TASK DIRECTIONS — Return, exactly and in full, the lines of the records below starting at the one with "Consultant: Every structure" and ending at the one with "Client: Numbering straight", and no other lines.
---------------
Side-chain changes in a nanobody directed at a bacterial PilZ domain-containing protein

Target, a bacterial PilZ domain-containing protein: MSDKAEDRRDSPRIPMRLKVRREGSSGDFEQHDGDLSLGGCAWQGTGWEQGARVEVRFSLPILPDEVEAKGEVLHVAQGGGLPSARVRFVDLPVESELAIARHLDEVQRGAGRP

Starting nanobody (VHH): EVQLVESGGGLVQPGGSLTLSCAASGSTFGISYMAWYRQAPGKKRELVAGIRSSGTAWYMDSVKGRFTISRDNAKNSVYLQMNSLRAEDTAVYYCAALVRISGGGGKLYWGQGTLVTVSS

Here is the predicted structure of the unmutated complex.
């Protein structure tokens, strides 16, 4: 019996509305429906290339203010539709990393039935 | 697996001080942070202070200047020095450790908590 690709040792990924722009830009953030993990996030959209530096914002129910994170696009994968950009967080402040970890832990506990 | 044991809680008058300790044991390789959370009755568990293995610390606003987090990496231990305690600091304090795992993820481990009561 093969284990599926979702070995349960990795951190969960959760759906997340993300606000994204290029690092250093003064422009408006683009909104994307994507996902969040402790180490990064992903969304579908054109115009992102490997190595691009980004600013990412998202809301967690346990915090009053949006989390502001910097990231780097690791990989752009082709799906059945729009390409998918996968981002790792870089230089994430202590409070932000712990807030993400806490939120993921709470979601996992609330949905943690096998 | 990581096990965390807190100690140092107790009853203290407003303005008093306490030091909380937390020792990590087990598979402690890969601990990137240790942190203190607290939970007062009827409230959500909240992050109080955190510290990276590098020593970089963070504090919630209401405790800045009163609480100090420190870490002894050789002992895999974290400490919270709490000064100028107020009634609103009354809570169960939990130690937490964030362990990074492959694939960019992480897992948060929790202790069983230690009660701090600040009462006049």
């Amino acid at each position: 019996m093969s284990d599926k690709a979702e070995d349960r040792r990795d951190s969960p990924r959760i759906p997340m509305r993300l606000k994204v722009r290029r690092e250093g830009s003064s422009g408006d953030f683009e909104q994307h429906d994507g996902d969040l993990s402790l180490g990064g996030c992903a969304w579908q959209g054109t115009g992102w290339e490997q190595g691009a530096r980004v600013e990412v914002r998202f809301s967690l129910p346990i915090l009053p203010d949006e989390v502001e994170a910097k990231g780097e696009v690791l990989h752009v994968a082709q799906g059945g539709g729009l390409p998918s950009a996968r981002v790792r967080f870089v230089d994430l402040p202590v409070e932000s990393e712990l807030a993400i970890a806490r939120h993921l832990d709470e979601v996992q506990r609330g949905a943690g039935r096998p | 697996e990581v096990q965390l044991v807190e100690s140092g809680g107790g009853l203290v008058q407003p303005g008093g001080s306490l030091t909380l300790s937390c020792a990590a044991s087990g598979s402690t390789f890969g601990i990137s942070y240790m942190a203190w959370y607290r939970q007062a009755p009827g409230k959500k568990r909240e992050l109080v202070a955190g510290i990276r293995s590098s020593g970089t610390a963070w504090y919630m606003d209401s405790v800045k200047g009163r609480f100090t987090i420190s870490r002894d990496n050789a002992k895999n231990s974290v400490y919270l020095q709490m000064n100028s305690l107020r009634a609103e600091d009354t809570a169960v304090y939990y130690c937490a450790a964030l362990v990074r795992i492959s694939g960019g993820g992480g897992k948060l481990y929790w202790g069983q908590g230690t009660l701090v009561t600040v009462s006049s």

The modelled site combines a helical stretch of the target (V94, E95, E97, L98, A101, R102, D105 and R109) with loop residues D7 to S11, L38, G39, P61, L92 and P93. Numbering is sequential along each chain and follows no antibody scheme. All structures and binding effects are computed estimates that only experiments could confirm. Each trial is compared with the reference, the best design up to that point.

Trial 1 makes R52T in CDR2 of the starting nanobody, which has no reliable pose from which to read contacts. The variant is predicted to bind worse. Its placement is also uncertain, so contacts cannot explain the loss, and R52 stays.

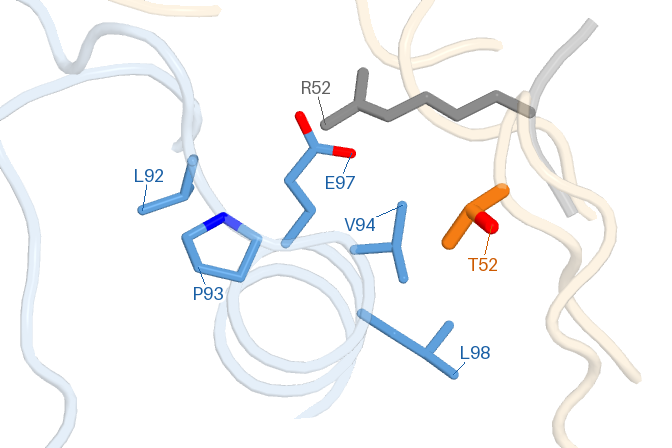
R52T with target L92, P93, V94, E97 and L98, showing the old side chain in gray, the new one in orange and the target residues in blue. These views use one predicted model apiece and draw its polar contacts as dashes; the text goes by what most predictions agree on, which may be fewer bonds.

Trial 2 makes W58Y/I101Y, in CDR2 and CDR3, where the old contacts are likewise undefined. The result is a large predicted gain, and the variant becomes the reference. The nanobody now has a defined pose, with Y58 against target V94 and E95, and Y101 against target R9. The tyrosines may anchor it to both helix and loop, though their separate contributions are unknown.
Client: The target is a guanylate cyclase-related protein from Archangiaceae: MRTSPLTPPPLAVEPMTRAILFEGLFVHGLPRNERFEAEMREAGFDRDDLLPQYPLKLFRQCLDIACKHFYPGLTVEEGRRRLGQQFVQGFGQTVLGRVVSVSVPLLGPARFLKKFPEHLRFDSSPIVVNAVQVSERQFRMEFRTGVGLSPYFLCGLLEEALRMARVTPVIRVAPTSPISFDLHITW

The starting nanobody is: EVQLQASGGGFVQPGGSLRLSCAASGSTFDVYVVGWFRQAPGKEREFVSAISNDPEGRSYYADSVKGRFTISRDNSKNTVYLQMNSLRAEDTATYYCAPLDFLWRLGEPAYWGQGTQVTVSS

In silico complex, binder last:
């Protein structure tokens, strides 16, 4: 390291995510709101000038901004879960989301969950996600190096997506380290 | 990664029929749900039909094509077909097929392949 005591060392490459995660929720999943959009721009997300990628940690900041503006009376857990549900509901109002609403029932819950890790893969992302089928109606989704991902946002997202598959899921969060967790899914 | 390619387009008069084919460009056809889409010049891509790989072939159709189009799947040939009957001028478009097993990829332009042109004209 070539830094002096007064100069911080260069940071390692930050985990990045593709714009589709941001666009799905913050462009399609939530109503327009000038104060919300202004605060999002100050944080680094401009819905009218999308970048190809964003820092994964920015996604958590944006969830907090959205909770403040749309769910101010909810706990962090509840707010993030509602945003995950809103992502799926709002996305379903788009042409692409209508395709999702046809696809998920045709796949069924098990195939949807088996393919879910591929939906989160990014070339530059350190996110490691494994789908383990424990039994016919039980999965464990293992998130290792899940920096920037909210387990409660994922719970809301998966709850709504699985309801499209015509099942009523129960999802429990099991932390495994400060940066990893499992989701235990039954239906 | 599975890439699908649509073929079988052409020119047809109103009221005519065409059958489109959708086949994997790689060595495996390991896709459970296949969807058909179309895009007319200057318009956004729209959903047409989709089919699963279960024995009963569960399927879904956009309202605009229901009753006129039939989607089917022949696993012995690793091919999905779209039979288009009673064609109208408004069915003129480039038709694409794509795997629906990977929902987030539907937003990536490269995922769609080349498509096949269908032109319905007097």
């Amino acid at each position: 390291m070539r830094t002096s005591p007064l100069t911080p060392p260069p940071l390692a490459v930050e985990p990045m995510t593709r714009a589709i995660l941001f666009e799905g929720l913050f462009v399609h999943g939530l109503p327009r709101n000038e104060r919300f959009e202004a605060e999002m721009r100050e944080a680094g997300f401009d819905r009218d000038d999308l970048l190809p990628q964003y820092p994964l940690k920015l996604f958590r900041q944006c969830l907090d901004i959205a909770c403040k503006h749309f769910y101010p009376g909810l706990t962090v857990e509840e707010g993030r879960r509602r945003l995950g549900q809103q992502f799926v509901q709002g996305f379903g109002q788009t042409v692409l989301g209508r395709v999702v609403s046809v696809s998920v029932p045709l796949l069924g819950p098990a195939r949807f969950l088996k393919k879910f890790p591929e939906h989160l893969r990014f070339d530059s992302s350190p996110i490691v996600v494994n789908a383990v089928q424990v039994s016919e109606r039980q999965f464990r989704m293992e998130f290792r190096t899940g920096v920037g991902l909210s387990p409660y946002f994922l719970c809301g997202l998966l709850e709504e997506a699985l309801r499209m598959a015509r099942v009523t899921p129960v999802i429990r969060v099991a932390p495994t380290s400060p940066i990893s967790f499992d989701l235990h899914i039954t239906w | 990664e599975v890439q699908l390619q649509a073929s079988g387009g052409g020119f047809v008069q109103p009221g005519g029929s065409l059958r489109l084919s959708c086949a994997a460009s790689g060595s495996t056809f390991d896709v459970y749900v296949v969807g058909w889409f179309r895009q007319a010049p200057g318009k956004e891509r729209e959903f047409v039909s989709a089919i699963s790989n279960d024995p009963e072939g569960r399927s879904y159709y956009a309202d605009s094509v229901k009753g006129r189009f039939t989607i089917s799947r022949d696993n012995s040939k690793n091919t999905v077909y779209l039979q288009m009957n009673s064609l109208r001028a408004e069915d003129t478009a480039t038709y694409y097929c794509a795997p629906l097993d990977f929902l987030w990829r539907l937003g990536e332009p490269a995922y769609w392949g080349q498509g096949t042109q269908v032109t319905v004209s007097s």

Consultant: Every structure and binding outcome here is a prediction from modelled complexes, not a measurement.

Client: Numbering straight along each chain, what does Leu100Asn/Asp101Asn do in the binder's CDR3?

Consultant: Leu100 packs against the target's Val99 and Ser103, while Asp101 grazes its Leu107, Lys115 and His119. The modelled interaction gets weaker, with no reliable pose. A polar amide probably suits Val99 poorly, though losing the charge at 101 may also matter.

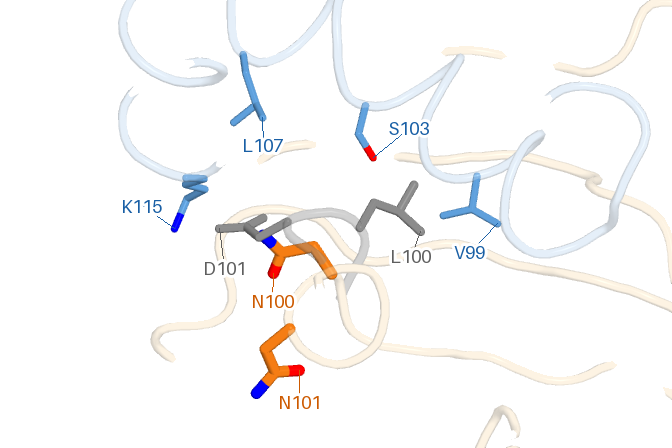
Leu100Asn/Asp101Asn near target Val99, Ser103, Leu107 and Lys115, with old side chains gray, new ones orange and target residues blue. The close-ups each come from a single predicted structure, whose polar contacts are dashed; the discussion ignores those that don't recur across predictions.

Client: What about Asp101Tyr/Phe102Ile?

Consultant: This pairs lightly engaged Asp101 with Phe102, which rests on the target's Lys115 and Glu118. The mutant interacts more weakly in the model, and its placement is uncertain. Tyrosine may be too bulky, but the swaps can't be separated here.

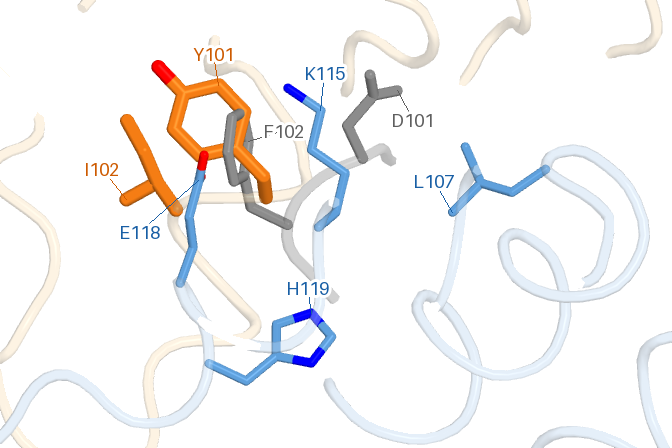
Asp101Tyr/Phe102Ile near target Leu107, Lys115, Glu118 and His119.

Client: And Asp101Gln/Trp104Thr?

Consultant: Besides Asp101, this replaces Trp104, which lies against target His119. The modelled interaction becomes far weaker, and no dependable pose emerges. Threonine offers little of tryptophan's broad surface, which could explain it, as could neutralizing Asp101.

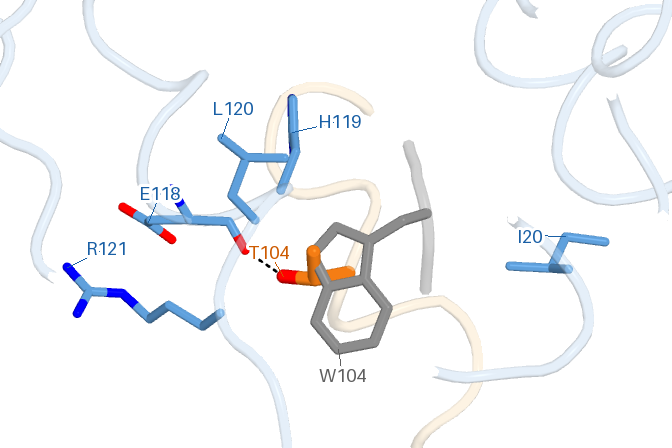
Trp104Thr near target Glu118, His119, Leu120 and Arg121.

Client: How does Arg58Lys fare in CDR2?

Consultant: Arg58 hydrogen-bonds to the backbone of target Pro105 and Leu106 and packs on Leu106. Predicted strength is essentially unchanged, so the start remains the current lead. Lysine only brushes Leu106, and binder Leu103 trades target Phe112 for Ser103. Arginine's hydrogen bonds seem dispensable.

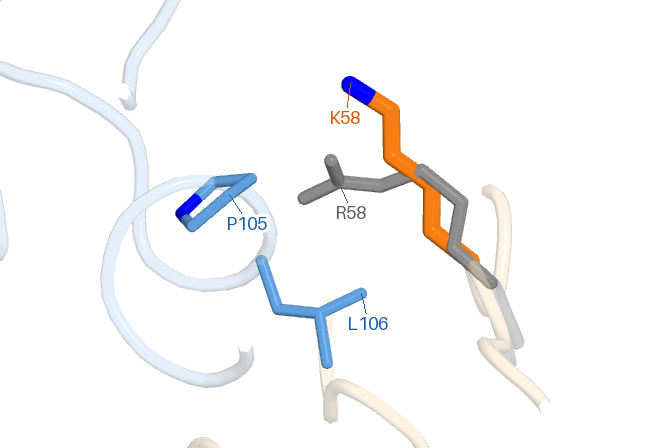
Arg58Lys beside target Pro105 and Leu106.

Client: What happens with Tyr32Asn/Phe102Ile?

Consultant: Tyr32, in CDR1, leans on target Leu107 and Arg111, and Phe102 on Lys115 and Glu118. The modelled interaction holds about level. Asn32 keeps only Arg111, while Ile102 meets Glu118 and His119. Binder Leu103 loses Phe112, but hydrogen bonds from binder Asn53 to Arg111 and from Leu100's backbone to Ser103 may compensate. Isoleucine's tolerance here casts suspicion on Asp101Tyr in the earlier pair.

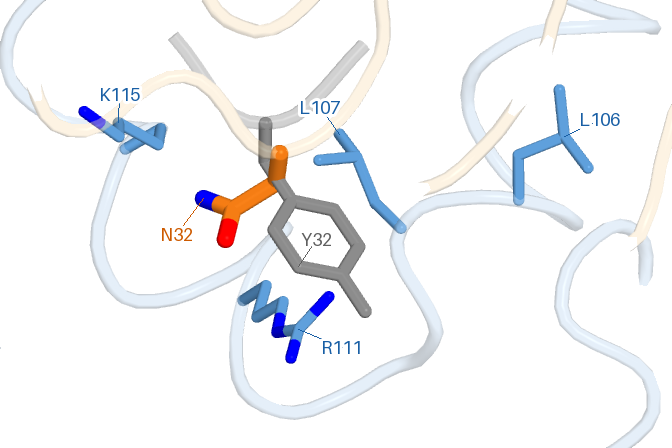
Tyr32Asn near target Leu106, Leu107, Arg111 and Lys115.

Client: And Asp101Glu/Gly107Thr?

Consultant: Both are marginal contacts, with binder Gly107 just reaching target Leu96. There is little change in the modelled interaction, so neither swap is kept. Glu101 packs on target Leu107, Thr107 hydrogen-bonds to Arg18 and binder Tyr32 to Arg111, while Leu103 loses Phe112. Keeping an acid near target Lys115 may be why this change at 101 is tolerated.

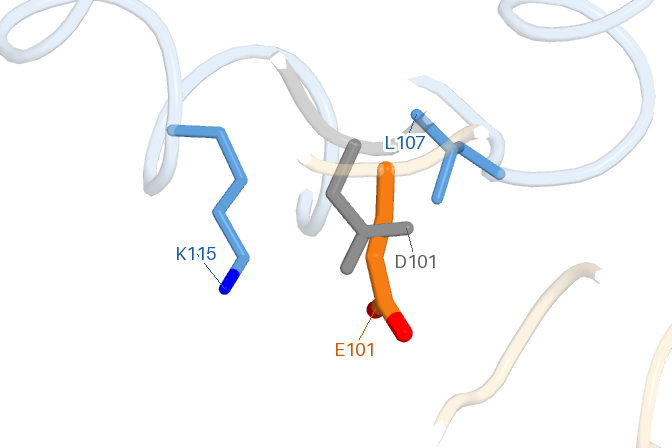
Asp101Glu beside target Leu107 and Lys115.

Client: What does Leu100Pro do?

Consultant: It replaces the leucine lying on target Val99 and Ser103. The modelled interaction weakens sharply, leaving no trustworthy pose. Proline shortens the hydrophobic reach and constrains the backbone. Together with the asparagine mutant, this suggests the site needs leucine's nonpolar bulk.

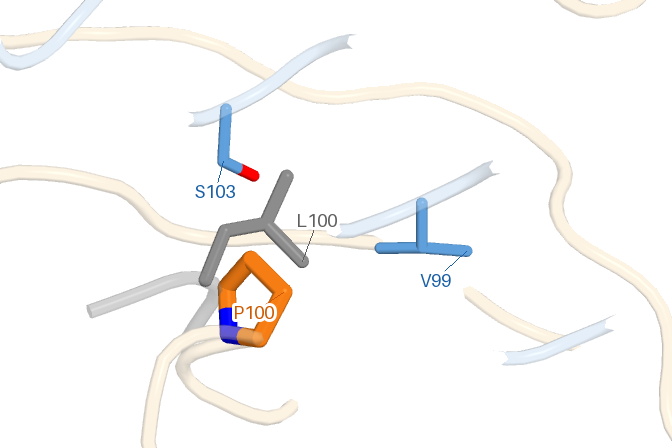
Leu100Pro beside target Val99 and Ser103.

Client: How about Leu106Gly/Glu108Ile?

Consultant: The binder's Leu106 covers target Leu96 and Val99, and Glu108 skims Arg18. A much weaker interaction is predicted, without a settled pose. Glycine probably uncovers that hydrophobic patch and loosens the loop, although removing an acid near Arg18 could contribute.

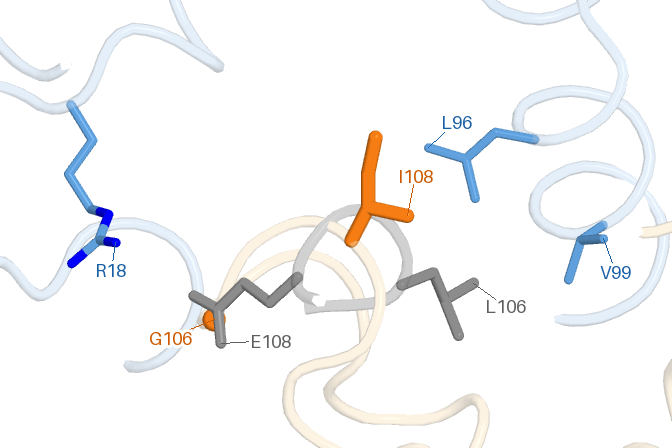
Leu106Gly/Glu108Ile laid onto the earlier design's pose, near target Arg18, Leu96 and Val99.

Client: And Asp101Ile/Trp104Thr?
---------------
COMPLETED EXERCISE —
Consultant: Every structure and binding outcome here is a prediction from modelled complexes, not a measurement.

Client: Numbering straight along each chain, what does Leu100Asn/Asp101Asn do in the binder's CDR3?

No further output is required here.